Ob ich es nochmal schaffe, die Berlin-Reise zu dokumentieren? Irgendwie bin ich abends müde. Ich daddel im Internet herum, lese von anderer Leuts Reisen, wovon ich diese hier gerne verlinken möchte, so es noch niemand anders getan hat. Es ist nicht so idyllisch in Bosnien, aber Simona reiste dorthin, weil sie vor allem den bosnischen Sänger Božo Vrećo in Bosnien hören wollte (den sie dann aber in Kroatien hört). Sehr spannend. Das lese ich also, und ich folge auf Instagram mehreren Reisenden; sehr gerne mag ich @gruenumdiewelt, ein nettes Paar, denen ich zufällig ab Tag 1 ihrer Weltreise folge, die vor allem mit öffentlichen Verkehrsmitteln unterwegs sind; zur Zeit machen sie einen längeren Stop in San Diego als House- und Hunde- und Katzensitter, weil sie auf ihre Ersatz-Kreditkarten warten, sie haben ihre Tasche mit allen Zahlungsmitteln vor ein paar Wochen im Zug verloren; seit kurzem folge ich auch einem verrückten jungen Mann @thegreathans, der mit dem Fahrrad durch die Welt gondelt, sagenhafte Fotos und Filme macht und mit einem eher schnodderigen Ton davon berichtet, gerade ist er im Iran, er schwärmt in höchsten Tönen vom Land und von der überwältigenden Gastfreundschaft, ich will das nicht in Abrede stellen, aber klar ist alles super für ihn, er ist ein (junger weißer) Mann und auf allen Fotos (auch vorher schon) sehe ich nur Männer. Kein Wort zu den Frauen und zu ihrer Situation bisher. On verra.

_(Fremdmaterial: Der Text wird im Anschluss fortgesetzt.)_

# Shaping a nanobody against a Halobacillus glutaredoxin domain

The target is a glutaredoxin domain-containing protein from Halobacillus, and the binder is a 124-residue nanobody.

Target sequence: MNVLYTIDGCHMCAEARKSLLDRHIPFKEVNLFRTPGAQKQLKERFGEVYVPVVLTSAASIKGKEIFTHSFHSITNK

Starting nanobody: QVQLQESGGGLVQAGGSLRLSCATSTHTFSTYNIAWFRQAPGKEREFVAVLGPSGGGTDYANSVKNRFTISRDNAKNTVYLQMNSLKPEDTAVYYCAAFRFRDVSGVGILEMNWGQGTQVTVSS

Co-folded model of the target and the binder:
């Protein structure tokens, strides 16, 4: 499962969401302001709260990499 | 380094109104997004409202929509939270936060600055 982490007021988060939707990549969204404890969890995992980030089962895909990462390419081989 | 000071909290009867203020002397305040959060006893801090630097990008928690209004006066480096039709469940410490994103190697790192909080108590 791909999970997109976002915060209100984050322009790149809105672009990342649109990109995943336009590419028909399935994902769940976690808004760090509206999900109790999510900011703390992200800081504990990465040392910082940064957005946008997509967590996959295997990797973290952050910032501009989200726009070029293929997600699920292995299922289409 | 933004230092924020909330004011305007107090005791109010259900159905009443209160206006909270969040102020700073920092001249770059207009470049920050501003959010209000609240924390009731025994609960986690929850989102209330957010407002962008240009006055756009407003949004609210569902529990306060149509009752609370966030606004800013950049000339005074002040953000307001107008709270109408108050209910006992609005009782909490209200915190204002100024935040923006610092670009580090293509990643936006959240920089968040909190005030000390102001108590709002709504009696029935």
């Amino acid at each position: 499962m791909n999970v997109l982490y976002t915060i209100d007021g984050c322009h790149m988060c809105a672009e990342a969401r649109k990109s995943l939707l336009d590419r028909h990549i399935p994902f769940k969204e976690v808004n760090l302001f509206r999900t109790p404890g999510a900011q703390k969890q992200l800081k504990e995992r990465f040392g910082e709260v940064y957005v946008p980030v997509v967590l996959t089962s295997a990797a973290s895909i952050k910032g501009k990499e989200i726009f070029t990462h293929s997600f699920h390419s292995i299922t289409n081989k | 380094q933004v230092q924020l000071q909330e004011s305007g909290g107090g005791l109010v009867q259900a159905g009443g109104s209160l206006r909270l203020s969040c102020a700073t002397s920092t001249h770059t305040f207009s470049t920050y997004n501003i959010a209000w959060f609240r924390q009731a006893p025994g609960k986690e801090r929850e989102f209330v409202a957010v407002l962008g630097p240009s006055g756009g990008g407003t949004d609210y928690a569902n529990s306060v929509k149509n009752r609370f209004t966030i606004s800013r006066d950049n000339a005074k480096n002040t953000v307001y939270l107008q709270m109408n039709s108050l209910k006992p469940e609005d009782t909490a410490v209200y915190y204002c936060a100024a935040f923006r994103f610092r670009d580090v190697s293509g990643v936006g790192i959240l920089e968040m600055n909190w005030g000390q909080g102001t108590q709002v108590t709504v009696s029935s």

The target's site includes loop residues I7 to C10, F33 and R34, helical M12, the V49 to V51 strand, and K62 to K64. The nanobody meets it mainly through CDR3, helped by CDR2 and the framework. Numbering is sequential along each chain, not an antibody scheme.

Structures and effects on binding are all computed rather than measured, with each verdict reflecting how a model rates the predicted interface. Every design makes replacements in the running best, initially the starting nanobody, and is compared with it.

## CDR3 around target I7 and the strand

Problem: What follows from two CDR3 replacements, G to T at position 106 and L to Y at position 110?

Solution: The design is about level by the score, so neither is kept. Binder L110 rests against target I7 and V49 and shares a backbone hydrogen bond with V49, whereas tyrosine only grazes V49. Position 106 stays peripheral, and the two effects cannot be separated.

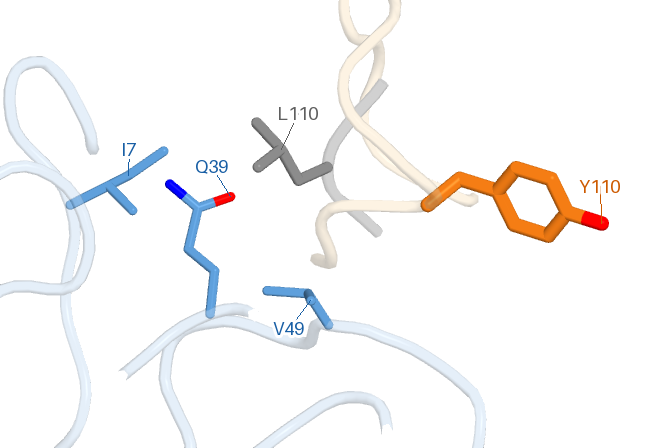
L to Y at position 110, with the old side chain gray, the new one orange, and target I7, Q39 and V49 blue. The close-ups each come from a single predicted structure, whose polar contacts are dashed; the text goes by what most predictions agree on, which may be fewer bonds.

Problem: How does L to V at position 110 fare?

Gestern sah ich von ihm ein Video, indem er alle Kosten der Reise öffentlich macht – meine Güte, Respekt dafür, aber das wäre das letzte, was ich auf so einer Reise machen wollte. @gruenumdiewelt machen das übrigens auch. Was der junge Radfahrer auch tat war, detailliert auflisten, wieviel Zeit er in seine Beiträge und vor allem in das Erstellen von Youtube Videos investiert. Und dass er sich extra zum Video schneiden in Unterkünfte einmieten muss (sonst zeltet er wild), was die Reise dann wieder verteuert. Mein größter Respekt vor all den Reisenden, die unterwegs unter diesen Bedingungen so viel arbeiten – ja, sie verdienen teilweise Geld damit. Also vielleicht ist es gar nicht so mühselig für sie, aber mir kommt das alles so anstrengend vor, weil ich diesen neuen Medien-Kram nicht beherrsche und “nur” schreibe und Fotos mache und weiß, wie lange das manchmal dauert, bis ein Artikel fertig ist. Das sind so Momente, wo ich spüre, dass ich eine andere Generation bin, die Generation Boomer übrigens, keine Ahnung seit wann man das als Schimpfwort verwendet, die sich so langsam auf die Zielgerade Richtung Ende einschaukelt. Das Gefühl, dass ich nicht mehr die Zielgruppe bin für so allerhand, hatte ich dieses Jahr schon ziemlich häufig. Darüber vielleicht ein andermal, wenn ich es schaffe, seufz. Sechzig Jahre und ein bisschen müde. Sie erinnern sich vielleicht an Curd Jürgens? Ich komme vom Hölzchen aufs Stöckchen, will jetzt aber doch von unserer kleinen Reise ein bisschen berichten.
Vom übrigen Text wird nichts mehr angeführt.